At the end of the Second World War, Hartness remained with the 26th Division during its post-war occupation of Czechoslovakia, and he acted as division commander from June to July 1945. He was then assigned to the Infantry center at Fort Benning, Georgia, where he served as president of Army Ground Forces Board Number 3, one of several panels that considered issues and made recommendations with respect to post-war organization, training, and equipping of the army. When the National War College was founded in 1946, Hartness was among the senior officers whose wartime experience resulted in them being awarded equivalent credit for completing its program of instruction. Hartness was posted to South Korea as assistant division commander of the 7th Infantry Division during the United States Army Military Government in Korea. He was subsequently assigned as division commander, and he led the division from October 1947 to May 1948.

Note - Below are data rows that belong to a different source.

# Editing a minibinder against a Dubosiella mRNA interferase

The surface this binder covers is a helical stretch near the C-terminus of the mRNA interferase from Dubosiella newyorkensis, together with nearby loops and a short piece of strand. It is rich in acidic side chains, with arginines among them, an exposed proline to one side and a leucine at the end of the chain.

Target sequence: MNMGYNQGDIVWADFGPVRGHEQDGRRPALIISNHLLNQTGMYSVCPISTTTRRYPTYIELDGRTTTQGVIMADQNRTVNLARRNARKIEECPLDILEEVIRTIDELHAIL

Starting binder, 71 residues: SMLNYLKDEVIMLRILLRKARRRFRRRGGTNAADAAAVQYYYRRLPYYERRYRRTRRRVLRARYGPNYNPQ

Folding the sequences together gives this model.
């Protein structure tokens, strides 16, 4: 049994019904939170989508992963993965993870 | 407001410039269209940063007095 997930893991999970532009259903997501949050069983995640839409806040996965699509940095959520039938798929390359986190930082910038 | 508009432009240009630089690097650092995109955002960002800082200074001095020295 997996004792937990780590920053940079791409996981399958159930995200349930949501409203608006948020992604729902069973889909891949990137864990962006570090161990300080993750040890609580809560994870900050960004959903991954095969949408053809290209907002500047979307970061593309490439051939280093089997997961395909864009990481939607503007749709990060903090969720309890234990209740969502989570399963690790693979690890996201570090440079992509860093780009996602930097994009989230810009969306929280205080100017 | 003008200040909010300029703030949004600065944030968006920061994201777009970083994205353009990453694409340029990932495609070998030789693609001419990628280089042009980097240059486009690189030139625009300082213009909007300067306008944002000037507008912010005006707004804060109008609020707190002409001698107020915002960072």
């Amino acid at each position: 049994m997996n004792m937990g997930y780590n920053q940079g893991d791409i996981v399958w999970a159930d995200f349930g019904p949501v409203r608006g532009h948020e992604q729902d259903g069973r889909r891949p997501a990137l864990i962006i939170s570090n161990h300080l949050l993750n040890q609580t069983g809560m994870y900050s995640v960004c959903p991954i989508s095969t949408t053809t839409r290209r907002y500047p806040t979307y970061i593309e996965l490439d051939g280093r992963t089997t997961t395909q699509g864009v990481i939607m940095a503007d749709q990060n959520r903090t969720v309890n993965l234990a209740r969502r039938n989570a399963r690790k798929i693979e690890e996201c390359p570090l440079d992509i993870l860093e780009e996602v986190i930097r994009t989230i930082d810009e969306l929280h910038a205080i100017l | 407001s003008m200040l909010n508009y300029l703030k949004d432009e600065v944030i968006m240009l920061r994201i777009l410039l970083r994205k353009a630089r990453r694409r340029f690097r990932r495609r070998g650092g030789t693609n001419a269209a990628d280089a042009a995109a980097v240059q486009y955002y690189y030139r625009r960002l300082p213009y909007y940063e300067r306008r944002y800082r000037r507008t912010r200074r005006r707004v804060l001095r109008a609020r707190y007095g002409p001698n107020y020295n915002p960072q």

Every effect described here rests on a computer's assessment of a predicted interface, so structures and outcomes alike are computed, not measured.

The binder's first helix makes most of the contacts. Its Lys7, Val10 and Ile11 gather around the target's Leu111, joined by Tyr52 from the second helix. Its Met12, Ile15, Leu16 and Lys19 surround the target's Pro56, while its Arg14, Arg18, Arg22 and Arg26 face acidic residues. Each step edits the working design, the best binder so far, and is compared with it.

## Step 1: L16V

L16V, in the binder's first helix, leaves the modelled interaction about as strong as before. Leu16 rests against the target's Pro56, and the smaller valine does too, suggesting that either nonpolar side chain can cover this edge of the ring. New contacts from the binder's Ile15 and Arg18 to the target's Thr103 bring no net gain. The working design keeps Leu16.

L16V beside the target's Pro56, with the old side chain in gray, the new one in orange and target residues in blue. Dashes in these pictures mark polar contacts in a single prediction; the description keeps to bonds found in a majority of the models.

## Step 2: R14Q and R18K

After his service in Korea, Hartness was posted to the Command and General Staff College as deputy commandant, and he acted as commandant from July to October 1950. In October 1950, Hartness was assigned to command the 4th Infantry Division, and he was promoted to major general in February 1951. In April 1951, Hartness led the 4th Infantry Division as it moved to West Germany in order to take up its role as part of North Atlantic Treaty Organization (NATO) forces in Western Europe, the first large deployment of U.S. troops to the European continent since the end of World War II.

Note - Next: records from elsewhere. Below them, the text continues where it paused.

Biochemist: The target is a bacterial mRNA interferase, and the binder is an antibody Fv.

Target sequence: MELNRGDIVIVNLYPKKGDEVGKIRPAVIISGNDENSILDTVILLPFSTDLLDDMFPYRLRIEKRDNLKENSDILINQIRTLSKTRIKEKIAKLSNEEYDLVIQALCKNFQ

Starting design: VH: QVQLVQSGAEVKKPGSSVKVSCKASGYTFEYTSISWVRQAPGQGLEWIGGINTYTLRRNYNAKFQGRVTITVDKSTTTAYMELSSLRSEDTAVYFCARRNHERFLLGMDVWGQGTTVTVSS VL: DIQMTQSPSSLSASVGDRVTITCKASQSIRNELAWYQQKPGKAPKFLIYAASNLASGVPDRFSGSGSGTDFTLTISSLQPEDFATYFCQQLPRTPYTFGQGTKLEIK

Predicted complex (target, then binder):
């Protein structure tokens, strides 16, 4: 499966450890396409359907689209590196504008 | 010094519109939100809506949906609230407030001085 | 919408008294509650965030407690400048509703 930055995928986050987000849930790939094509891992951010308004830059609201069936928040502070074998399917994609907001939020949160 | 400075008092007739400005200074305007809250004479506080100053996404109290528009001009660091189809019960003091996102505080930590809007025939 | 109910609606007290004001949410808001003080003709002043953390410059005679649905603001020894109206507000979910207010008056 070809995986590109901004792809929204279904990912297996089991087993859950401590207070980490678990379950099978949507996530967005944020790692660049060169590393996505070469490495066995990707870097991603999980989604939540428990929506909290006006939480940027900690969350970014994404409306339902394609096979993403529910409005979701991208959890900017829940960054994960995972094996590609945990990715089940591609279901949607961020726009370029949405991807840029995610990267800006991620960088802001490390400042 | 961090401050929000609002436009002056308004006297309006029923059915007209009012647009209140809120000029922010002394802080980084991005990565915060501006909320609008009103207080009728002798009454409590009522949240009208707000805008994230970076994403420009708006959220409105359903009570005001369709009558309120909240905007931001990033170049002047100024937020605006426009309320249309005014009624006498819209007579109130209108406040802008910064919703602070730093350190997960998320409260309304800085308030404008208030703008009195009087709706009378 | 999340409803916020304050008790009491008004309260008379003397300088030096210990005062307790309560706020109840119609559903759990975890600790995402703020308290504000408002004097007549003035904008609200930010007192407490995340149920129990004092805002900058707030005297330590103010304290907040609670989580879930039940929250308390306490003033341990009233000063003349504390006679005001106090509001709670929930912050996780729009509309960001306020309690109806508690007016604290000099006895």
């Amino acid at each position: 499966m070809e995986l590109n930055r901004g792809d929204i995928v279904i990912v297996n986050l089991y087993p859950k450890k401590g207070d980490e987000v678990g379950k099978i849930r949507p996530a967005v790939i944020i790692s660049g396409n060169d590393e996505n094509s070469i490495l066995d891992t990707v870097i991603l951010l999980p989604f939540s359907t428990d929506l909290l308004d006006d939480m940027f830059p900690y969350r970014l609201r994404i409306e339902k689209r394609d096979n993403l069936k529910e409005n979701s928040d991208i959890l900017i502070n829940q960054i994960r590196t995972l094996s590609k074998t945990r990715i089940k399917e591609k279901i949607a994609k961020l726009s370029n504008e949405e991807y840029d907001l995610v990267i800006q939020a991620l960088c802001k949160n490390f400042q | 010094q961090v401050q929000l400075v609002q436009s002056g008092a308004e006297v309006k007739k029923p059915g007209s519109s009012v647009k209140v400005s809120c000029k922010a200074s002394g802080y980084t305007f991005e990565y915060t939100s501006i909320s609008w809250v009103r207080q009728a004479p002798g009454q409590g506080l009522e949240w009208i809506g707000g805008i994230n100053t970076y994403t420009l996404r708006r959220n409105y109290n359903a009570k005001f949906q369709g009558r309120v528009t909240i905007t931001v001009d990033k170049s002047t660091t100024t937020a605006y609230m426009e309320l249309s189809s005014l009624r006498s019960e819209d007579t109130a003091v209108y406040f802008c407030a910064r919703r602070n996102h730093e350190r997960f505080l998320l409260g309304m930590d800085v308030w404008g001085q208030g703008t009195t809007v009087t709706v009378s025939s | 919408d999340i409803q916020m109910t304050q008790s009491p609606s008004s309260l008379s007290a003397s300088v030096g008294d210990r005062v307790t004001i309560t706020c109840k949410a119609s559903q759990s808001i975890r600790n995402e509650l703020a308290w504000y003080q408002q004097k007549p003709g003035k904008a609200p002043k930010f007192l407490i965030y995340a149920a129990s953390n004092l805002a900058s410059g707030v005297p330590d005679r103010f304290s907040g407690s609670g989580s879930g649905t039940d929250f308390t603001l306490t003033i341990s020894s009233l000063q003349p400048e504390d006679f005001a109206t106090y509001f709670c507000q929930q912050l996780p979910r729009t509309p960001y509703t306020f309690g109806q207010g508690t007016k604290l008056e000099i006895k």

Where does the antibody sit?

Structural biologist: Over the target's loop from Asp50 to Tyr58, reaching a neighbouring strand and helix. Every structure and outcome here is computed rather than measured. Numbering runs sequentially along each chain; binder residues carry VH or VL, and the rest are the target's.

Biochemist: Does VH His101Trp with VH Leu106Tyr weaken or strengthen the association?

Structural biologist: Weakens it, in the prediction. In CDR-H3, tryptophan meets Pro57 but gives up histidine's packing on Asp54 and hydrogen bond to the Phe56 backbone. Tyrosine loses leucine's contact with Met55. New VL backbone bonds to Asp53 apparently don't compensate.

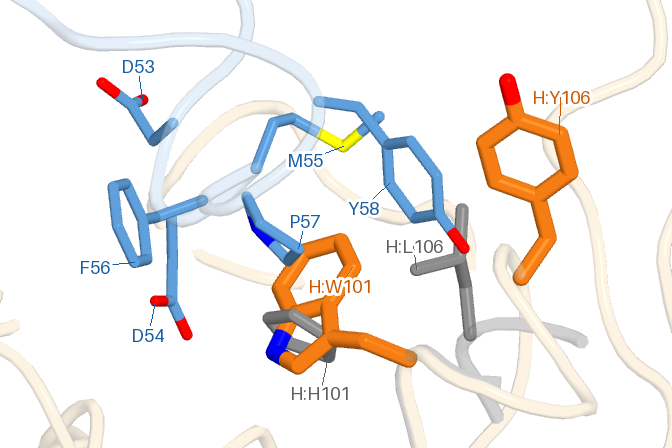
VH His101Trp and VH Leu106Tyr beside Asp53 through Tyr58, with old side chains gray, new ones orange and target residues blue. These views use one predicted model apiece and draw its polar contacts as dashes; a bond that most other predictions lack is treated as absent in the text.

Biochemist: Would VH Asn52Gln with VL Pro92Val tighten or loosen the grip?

In April 1952, Hartness was assigned as commander of the newly formed Office of Armed Forces Information and Education. He remained in this position until October 1954, when he retired. The awards and decorations Hartness earned during his career included the Silver Star, Legion of Merit, two awards of the Bronze Star Medal and the Order of the Patriotic War First Class (Union of Soviet Socialist Republics).

==Retirement and death==
In retirement, Hartness was a resident of Ophelia, Virginia. Among his endeavors was service as national treasurer of Freedoms Foundation at Valley Forge. He died in Tappahannock on June 13, 1986. Hartness was buried at Saint Stephen's Episcopal Church Cemetery in Heathsville, Virginia.

==Family==
In June 1921, Hartness married Mamie Humber Mooty of Columbus, Georgia. They were married until her death in 1984, and were the parents of a daughter, Sarah Elizabeth. Sarah Elizabeth Hartness was the wife of Allan Rawson Williams, an army veteran of World War II and a research chemist for Uniroyal.